Growing up in the sixties and seventies my folks were
smokers and unabashed about it. I wasn’t
around for the start of their addiction but I did live through their cessation
and ultimately their demise directly impacted by their lifelong affiliation
with the RJ Reynolds Nicotine Cartel
Friday nights when I was a kid they would drink hi
balls of Canadian Club and Coke and smoke Camels in the kitchen while listening
to John Gary, Harry Belafonte, Petula Clark, Johnny Mathis, and others at a
thundering volumes while smoking. With no ventilation the smoke would extend from
the ceiling to about three feet from the floor. We thought it was cool as kids
we'd crawl around under the smoke and run thru it mixing it up like fog from a
smoke machine. A circular fluorescent light would illuminate the kitchen and
when the starter would age the light would strobe creating eerie shadows
My mothers favorite color was blue so out kitchen was
always painted in a robins egg hue which after a few years would take on a
patina of nicotine brown that would stain the white ceilings tan and produce a sepia
gradient from the ceiling to the floor.
Dad would paint the kitchen with semi gloss paint for
wash ability but I don’t ever remember anyone washing them, just repainting
when they became too dingy for mom to tolerate. Humidity would cause runs in
the nicotine, clearing rivulets of clean blue paint next to the brown. When
these became prevalent, the calls for painting would come out.

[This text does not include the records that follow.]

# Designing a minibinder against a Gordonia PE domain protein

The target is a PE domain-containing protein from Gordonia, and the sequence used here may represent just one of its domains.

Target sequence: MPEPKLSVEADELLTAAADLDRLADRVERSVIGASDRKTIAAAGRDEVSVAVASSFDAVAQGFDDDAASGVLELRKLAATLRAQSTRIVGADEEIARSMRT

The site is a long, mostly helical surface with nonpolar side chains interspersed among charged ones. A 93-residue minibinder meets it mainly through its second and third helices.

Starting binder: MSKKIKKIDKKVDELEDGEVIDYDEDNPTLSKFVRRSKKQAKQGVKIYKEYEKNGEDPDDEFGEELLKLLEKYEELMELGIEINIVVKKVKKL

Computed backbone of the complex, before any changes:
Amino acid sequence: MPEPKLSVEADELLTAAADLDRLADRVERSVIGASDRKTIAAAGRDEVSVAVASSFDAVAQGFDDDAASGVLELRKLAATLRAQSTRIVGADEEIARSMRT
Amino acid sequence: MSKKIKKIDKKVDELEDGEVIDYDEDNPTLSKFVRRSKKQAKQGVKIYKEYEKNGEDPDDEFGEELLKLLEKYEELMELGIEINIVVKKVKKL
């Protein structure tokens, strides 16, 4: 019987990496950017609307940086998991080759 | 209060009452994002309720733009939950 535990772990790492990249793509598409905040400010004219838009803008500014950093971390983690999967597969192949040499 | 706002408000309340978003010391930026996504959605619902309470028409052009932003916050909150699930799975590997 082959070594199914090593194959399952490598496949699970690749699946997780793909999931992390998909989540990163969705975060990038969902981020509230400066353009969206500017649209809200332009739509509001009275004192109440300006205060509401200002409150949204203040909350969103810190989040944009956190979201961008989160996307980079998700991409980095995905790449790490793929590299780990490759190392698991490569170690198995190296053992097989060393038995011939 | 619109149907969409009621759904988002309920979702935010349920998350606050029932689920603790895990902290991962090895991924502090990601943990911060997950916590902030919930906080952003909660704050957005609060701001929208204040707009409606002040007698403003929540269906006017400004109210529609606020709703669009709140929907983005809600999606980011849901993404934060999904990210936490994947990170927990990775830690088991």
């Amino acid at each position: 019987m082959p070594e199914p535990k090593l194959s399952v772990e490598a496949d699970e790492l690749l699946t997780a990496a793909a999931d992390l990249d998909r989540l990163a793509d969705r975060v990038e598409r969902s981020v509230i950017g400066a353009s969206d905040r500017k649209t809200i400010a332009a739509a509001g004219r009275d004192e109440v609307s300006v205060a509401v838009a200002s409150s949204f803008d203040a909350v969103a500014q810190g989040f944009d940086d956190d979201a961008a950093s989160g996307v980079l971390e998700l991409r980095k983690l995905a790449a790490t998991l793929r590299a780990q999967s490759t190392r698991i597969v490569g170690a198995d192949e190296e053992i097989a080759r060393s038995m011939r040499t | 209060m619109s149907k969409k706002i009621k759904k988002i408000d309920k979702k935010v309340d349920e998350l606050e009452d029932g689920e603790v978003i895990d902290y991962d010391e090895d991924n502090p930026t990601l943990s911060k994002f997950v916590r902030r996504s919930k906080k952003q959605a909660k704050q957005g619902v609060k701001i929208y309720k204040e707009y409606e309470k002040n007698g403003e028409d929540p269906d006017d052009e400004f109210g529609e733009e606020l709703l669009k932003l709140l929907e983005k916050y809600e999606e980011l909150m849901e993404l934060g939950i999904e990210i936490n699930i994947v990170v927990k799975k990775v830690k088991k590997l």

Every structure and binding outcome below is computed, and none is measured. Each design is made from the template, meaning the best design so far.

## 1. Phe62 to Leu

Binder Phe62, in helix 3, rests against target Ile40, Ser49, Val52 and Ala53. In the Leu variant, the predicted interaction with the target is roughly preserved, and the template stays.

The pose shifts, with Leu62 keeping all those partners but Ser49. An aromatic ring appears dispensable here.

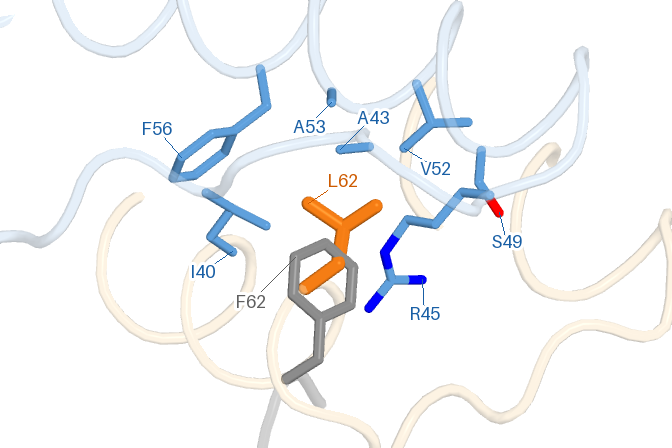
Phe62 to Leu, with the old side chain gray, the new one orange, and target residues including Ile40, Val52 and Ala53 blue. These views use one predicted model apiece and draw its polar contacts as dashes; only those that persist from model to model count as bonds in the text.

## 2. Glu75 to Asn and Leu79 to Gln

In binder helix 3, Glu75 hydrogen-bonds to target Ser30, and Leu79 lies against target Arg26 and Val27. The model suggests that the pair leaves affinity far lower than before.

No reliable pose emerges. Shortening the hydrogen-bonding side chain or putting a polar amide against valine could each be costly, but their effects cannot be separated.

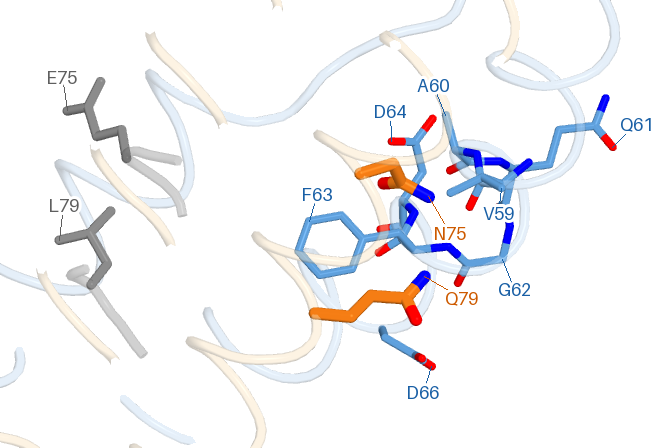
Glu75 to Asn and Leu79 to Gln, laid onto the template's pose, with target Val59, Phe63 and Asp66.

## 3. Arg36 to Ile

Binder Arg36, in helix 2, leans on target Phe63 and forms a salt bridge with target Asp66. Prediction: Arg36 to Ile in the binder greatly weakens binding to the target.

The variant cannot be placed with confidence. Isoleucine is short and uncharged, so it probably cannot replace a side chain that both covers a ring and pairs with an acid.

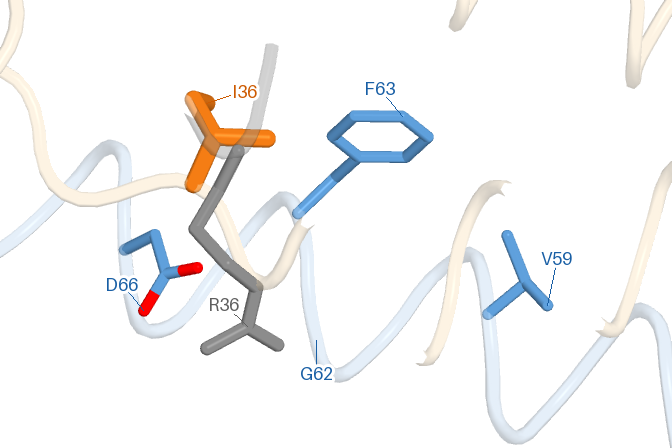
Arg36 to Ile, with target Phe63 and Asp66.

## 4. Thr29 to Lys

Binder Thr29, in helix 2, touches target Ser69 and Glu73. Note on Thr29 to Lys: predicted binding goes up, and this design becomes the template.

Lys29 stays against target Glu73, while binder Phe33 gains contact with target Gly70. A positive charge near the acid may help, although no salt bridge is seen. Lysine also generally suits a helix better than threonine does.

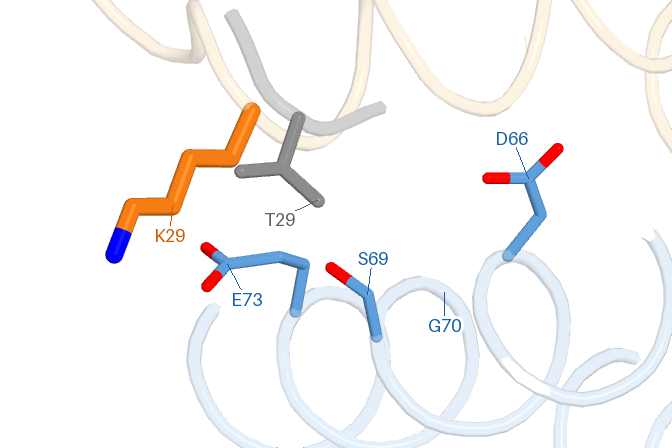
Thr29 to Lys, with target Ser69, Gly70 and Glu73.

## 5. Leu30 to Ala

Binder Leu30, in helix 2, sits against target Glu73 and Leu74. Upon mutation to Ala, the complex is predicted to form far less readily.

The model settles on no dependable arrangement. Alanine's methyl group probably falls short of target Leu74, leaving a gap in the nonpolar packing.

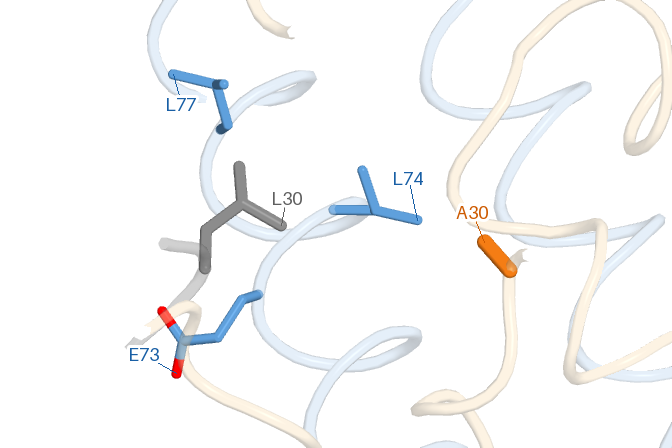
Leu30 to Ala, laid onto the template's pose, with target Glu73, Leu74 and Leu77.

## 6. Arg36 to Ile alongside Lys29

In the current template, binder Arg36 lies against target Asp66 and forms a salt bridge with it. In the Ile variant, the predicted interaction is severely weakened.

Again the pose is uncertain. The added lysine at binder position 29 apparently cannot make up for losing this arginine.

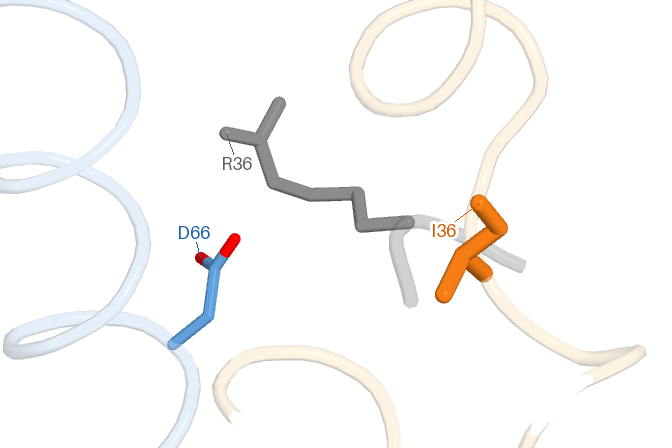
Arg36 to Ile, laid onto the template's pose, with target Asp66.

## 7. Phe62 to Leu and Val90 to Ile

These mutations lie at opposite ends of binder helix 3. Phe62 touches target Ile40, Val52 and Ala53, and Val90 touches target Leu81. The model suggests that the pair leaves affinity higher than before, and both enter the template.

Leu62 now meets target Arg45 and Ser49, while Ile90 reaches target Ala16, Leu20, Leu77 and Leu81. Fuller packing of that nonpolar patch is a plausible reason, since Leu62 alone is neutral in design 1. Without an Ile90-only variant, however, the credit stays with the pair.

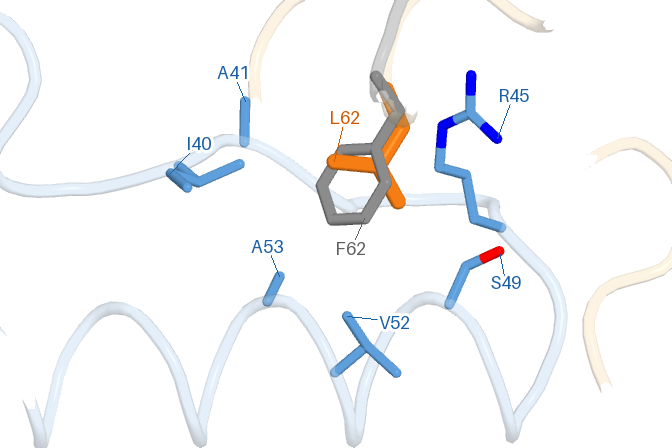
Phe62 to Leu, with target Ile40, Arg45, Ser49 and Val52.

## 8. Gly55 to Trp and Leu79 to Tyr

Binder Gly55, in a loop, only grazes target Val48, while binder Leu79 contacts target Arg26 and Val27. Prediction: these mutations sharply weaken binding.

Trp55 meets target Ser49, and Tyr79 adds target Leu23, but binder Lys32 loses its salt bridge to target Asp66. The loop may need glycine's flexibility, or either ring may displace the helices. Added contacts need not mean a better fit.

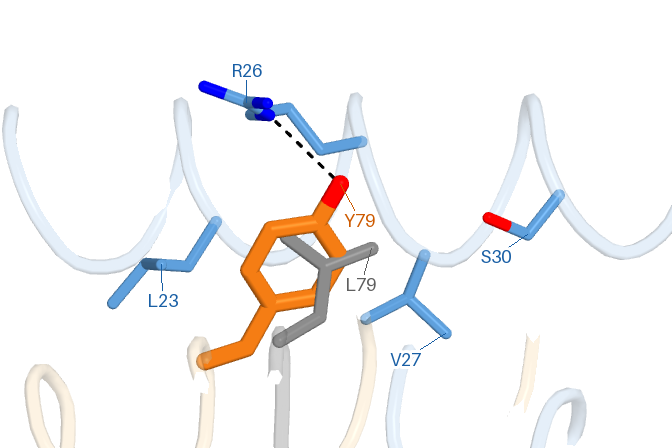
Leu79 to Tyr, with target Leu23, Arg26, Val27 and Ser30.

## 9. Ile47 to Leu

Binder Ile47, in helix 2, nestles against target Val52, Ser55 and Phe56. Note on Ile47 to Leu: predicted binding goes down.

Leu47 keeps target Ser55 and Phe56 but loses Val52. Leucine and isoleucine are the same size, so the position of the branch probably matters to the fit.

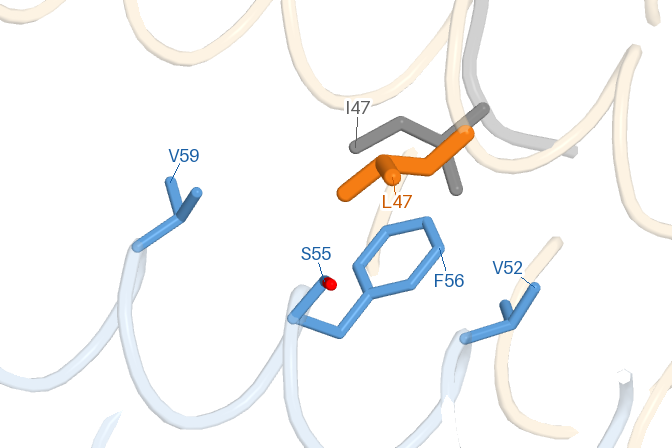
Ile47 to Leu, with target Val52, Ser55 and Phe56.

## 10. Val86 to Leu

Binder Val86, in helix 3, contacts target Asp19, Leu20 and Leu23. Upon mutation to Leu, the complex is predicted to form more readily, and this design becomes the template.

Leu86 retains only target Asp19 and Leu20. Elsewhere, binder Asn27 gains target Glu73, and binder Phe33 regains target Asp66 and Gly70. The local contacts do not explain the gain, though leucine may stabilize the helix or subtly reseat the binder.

Keeping people from smoking with their kids in the car
is a great idea, but as a reformed cigarette addict I can tell you from
experience smoking in the car is probably where I received the most enjoyment
from the habit. Cigarettes helped me through the tedium of traffic jams,
assisted me with boredom on long commutes and calmed my nerves after close
calls. Later in my addiction, when being a smoker was synonymous with being a
social pariah, the car was the only sanctuary where I could smoke without the
fear of disdain, rejection or verbal assault.
Kids in cars with smokers are literally hotboxing
nicotine especially in the northeast where we keep the windows up in the winter
when it’s cold and in the summer when it’s hot.

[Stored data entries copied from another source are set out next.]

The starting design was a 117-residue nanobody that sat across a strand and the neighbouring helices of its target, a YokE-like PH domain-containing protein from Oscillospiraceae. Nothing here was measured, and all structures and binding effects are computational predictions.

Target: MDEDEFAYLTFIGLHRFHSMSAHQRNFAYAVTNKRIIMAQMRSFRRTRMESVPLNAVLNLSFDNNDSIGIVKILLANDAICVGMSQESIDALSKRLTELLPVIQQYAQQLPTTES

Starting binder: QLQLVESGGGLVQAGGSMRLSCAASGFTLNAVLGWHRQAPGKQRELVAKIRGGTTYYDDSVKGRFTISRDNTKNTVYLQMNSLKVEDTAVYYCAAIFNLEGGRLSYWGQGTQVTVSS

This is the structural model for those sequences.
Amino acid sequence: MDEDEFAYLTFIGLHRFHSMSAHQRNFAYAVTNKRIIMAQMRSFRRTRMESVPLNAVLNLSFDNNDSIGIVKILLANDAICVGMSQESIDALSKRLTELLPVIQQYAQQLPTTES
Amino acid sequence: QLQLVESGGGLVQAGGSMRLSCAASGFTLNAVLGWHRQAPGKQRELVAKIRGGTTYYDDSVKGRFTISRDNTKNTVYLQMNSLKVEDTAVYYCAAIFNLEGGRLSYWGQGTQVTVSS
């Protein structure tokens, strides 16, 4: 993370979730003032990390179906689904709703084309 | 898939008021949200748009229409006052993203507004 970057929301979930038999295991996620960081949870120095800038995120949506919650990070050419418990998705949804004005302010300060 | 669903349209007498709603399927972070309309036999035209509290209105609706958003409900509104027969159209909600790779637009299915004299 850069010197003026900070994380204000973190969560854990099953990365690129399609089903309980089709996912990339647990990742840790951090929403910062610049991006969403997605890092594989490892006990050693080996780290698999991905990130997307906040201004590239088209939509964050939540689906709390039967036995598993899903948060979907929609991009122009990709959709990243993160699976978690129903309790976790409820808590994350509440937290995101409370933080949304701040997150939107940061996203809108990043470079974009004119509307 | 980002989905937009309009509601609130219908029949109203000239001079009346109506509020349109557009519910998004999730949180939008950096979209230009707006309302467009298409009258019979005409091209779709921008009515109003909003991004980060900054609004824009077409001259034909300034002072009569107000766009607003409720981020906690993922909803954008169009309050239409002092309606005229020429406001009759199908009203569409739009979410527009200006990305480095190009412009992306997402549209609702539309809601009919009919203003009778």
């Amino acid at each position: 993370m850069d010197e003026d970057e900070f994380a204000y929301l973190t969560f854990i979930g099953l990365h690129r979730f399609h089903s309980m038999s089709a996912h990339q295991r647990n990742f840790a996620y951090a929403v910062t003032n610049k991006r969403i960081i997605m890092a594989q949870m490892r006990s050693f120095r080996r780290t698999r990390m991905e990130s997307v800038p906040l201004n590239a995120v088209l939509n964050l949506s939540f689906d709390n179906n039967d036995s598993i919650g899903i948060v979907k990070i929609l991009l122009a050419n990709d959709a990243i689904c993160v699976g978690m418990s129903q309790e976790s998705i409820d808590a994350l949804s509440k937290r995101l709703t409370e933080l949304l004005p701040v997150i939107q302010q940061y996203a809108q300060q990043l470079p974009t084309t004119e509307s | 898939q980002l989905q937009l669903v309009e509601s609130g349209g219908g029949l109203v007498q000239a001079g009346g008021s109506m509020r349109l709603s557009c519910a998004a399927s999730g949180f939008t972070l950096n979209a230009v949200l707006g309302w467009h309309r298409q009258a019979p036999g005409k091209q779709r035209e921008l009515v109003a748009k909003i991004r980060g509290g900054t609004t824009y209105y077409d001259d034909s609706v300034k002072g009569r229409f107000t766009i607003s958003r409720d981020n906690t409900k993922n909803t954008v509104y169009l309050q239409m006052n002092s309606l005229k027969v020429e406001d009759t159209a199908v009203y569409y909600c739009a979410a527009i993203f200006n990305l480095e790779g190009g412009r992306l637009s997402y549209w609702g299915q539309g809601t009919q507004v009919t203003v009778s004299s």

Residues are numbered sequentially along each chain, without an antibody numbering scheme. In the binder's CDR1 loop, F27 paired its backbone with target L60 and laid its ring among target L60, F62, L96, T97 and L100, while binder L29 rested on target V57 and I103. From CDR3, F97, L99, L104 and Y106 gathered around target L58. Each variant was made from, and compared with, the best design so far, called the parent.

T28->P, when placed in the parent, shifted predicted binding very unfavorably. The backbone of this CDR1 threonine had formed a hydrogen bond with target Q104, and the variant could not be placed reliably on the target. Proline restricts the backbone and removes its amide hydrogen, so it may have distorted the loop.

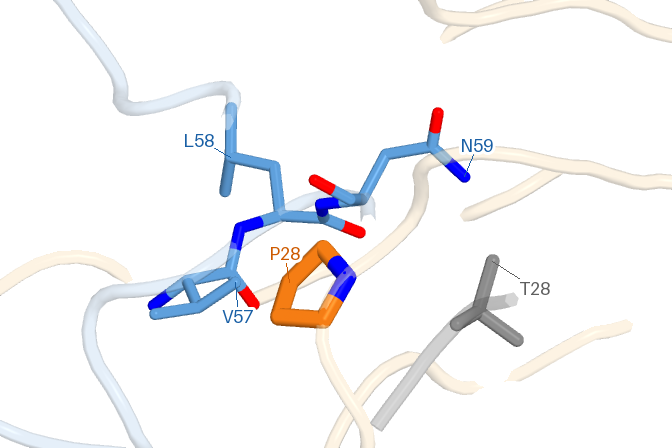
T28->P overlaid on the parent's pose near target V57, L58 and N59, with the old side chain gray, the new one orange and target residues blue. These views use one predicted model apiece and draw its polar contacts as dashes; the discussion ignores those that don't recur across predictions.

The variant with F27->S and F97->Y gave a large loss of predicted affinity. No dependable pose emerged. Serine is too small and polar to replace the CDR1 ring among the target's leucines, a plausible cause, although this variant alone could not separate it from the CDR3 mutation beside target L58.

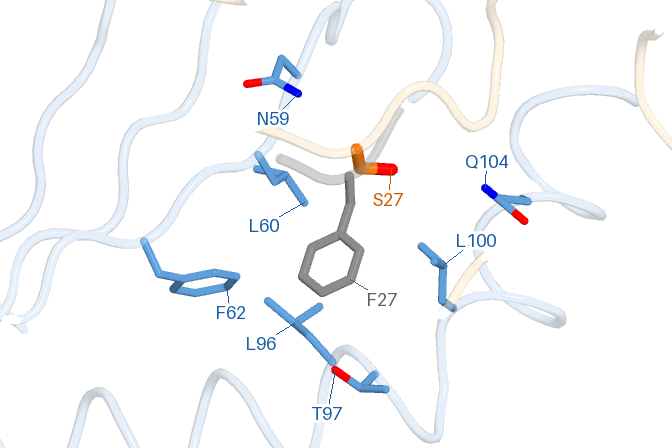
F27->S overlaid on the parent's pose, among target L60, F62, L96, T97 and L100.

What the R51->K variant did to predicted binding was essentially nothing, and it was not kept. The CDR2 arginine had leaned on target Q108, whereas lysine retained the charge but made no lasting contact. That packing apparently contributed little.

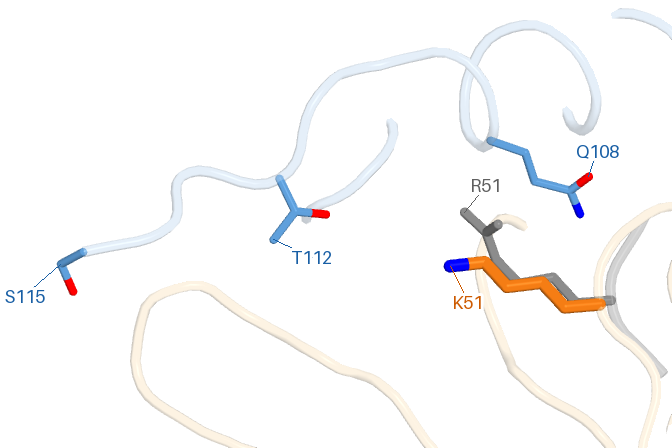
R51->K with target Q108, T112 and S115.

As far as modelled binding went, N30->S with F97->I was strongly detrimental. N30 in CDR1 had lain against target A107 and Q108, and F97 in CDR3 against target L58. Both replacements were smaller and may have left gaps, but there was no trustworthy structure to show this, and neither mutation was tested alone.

Restaurants bars and night clubs in most places as
well as public buildings, airports and transportation centers are all now non
smoking and lighting up near any of them will result in a quick rebuke from
practically any one.
But we really can’t expect to come into people’s homes
and make it illegal to smoke in them, and in my experience as a child that was
where I had the most exposure to second hand smoke.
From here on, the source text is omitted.